Évidemment, les solutions proposées par ces experts sont à l’avenant. Les mêmes propositions qu’on entend sans cesse depuis 2010 sont ramenées ici : compressions budgétaires, hausse des tarifs, diminution des impôts. MM. Godbout et Montmarquette invitent même à une privatisation partielle d’Hydro-Québec ou de la SAQ. Ce document présenté par ces 2 économistes s’inscrit clairement dans cette perspective néolibérale qui prône le rétrécissement du rôle de l’État, n’hésitant pas à mettre en œuvre les trois dogmes de la « nouvelle » économie mondiale : la libéralisation, la privatisation et la déréglementation.

 

Ici comme presque partout dans le monde, on assiste à la mise en péril et à la marchandisation du bien commun et à un refus des gouvernements à assumer leur rôle et leurs responsabilités d’application et de respect des droits humains. Voici, à notre avis, l’enjeu du budget 2014-2015 du gouvernement du Québec.

 

Nous convenons que si l’on veut s’attaquer au déficit, il faut examiner les possibilités d’accroître les revenus de l’État. Mais il faut les regarder toutes, et les évaluer en fonction de leur équité envers les différents groupes de la population et des entreprises, ainsi que leur impact sur le fonctionnement de l’économie. Or, au départ, le gouvernement rejette toute approche autre qu’une hausse des taxes à la consommation, de certains tarifs et la privatisation grandissante des services publics.

 

La Coalition opposée à la tarification et à la privatisation des services publics, regroupant plus de cent organisations sociales et syndicales, a soumis plusieurs autres alternatives auxquelles souscrivent les organisations signataires de ce document.
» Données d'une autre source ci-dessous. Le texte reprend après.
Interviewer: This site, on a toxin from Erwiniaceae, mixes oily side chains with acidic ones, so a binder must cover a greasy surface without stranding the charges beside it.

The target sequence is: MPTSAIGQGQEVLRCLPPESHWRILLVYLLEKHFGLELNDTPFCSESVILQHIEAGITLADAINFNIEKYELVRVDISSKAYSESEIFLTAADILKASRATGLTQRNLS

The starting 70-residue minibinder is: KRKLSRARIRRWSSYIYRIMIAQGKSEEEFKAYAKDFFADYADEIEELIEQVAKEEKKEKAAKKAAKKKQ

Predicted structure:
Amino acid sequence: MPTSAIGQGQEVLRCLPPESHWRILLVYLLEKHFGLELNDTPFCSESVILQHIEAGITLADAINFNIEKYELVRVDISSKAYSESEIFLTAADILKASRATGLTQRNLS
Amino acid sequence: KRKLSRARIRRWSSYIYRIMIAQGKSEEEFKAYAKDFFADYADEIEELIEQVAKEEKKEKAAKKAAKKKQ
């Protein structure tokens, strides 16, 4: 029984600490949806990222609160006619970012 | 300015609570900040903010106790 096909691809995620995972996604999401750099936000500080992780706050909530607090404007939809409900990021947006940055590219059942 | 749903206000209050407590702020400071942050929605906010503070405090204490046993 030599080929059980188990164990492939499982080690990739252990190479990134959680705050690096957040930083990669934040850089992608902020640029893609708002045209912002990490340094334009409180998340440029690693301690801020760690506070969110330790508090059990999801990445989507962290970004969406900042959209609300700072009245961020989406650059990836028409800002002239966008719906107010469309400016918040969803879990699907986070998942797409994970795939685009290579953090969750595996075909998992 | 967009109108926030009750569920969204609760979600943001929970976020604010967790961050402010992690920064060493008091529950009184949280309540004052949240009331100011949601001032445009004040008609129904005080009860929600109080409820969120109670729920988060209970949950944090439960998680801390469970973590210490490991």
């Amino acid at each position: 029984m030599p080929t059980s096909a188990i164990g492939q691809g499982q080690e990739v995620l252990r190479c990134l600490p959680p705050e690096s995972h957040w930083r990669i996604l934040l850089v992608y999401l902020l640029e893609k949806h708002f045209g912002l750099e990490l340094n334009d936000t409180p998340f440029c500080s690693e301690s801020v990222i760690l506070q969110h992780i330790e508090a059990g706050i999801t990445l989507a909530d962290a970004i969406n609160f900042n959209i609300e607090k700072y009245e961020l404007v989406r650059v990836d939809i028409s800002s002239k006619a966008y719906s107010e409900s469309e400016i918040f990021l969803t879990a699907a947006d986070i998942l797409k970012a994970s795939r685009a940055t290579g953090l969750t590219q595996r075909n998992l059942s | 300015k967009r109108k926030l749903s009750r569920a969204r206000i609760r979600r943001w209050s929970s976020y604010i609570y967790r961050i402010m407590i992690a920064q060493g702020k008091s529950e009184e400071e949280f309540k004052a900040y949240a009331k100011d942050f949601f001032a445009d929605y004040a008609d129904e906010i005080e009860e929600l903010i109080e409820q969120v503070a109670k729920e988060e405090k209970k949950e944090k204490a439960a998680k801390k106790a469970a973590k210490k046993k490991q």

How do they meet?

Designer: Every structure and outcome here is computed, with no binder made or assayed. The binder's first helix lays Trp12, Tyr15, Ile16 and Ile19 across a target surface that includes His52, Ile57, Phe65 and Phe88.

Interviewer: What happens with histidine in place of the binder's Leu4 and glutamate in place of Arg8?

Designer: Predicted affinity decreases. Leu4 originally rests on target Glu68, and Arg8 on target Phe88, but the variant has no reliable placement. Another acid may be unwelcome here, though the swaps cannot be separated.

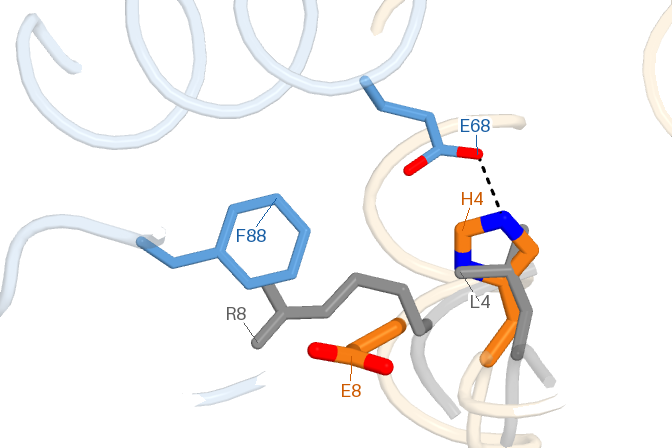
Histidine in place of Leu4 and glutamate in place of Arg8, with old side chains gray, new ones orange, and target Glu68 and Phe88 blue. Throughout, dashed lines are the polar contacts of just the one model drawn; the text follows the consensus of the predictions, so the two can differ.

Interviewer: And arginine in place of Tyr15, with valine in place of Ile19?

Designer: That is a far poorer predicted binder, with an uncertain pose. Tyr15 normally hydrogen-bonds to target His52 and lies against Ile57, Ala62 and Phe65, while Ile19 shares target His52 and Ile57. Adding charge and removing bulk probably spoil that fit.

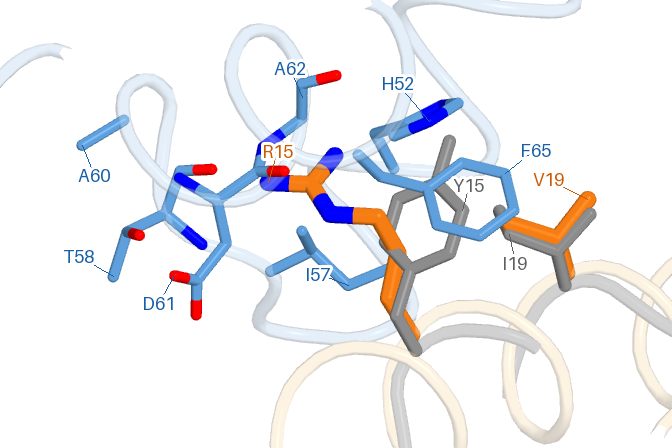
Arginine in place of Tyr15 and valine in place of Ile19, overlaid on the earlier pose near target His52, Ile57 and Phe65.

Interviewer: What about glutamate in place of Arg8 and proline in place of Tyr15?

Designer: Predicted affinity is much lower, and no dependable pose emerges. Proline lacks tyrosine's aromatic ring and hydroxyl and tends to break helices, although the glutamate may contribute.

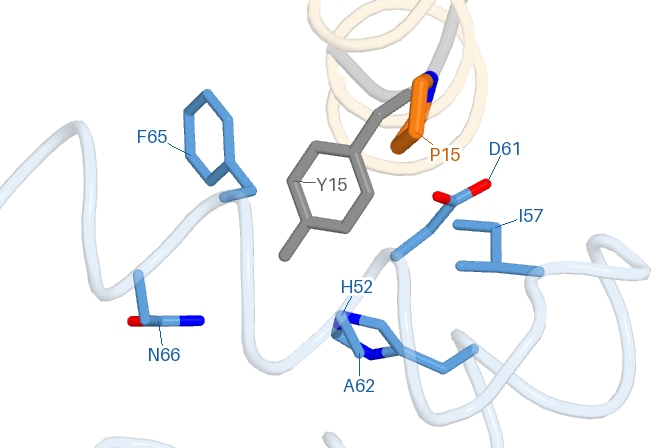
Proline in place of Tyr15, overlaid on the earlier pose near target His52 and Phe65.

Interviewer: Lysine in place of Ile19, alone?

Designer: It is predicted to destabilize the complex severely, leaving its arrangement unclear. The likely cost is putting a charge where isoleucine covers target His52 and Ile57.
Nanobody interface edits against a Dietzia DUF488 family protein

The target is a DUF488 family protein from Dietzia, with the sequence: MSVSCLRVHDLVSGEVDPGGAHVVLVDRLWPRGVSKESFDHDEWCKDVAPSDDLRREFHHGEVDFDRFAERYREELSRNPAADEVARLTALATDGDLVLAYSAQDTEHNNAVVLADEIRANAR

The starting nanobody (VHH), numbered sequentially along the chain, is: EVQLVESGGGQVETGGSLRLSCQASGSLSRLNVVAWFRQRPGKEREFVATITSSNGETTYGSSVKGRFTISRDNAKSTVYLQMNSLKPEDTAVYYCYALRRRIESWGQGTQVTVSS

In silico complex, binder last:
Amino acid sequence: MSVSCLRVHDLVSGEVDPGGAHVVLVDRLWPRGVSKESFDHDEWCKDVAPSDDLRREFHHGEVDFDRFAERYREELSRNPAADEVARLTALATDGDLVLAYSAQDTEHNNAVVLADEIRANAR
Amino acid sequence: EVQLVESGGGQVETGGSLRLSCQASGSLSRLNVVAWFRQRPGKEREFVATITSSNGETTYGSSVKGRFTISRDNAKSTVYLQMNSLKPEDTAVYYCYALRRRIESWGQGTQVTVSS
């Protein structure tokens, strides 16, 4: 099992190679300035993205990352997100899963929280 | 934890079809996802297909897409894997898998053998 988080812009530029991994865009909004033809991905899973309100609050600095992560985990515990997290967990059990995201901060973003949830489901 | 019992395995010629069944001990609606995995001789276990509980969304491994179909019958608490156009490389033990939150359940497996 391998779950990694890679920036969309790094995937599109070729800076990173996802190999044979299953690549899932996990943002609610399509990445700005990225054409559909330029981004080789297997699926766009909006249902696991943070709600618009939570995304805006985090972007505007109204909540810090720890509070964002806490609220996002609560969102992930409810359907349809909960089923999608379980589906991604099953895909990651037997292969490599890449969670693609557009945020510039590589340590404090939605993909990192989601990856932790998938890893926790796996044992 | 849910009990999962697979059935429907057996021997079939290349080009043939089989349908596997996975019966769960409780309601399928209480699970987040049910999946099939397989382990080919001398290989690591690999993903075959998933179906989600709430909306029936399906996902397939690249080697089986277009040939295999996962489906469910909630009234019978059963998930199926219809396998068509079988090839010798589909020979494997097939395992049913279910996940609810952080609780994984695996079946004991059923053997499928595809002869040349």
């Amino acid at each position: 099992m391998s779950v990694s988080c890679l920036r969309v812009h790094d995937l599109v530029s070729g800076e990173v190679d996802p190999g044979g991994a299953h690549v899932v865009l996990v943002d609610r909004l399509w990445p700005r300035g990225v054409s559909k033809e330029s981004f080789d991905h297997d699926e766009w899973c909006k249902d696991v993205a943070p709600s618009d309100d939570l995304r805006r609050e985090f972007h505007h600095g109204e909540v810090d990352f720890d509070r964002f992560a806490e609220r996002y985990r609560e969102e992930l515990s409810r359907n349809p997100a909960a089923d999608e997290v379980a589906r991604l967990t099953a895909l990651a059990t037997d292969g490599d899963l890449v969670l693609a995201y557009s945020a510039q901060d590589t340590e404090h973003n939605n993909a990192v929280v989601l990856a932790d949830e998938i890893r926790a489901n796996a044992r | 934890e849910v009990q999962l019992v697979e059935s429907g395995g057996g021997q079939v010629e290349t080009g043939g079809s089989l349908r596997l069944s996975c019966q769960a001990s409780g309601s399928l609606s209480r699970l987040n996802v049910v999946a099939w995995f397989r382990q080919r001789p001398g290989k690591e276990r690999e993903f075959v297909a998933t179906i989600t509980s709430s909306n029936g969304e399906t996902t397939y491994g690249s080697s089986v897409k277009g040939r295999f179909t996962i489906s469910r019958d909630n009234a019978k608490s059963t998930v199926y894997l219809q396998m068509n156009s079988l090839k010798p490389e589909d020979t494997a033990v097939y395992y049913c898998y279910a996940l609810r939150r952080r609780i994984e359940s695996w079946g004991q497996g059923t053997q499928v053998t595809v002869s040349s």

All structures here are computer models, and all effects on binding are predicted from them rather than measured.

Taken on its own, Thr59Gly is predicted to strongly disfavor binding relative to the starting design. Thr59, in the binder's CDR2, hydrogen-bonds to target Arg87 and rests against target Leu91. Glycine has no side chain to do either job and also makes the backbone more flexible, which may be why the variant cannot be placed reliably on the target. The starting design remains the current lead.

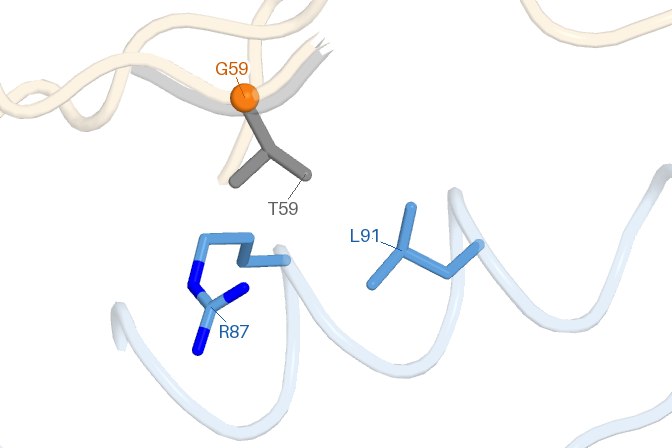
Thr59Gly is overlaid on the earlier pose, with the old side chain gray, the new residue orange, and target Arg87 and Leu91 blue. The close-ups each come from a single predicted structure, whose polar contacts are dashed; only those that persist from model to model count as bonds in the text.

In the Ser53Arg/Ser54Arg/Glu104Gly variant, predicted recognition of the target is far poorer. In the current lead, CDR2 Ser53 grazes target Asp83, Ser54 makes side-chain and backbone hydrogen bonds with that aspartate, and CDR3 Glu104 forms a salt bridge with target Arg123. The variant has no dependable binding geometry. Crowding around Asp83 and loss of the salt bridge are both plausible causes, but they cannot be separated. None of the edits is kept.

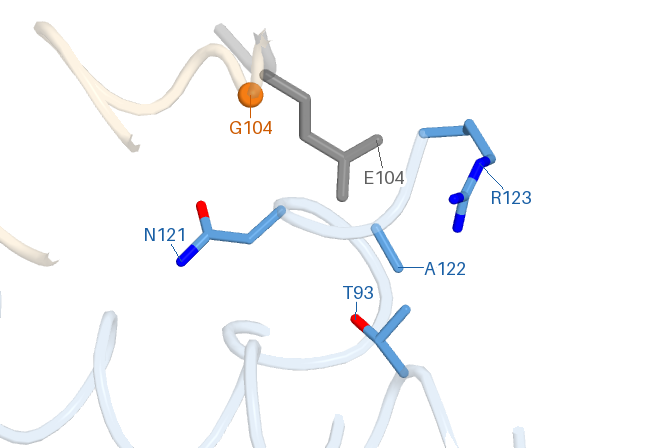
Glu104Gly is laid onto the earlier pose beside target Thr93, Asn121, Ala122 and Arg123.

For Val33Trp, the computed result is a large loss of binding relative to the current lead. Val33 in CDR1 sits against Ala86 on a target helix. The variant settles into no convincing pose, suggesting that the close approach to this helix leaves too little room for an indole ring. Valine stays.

Vous les retrouverez en annexe.

 

Le Groupe des 13 est une coalition formée en 1986 de groupes, de regroupements et de tables de groupes de femmes qui œuvrent à l’échelle provinciale et régionale à la défense des droits des femmes, dans des domaines aussi variés que l’emploi, l’immigration, la santé, le handicap, l’hébergement des victimes de violence conjugale ainsi que des femmes violentées vivant de multiples problématiques sociales, le soutien aux femmes aux prises avec la prostitution, l’accès aux droits, la place des femmes en politique, la justice, etc. Agent actif de transformation sociale, il constitue un lieu d’échange et a pour objectifs la circulation de l’information, le soutien aux membres et la prise de position commune.

 

Résumé de nos propositions :

  • analyser tout programme ou loi en fonction de critères différenciés selon le sexe (politiques fiscales genrées;
  • que le gouvernement abandonne la politique de la rigueur budgétaire car elle est nocive pour les femmes;
  • considérer les alternatives fiscales à la tarification et à la privatisation (réf. En annexe) ;
  • renoncer à l’application de la taxe santé ;
  • renoncer à la hausse des tarifs du bloc patrimonial d’électricité ;
  • hausser les prestations d’aide sociale et abolir les catégories à l’aide sociale ;
  • hausser le salaire minimum ;
  • envisager l’instauration d’un régime entièrement public d’assurance médicaments ;
  • exempter totalement les pensions alimentaires pour enfants du calcul des prestations prévues  pour les ménages dans toutes les lois sociales;
  • maintenir les tarifs des services de garde à 7$ de mieux répondre aux besoins de garde atypiques notamment en maintenant l’ouverture des 28 000 places annoncées en 2012;
  • adopter une politique en itinérance;
  • investir dans les services publics, l’économie sociale, les coopératives et les organismes communautaires;
  • reconnaître les diplômes et les compétences acquis à l’étranger;
  • améliorer significativement le Régime de rentes du Québec et négocier avec le gouvernement fédéral l’amélioration du régime de pension de sécurité de la vieillesse ;
  • tenir une réelle consultation auprès des populations autochtones sur l’avenir et sur les impacts du Plan Nord sur les femmes autochtones.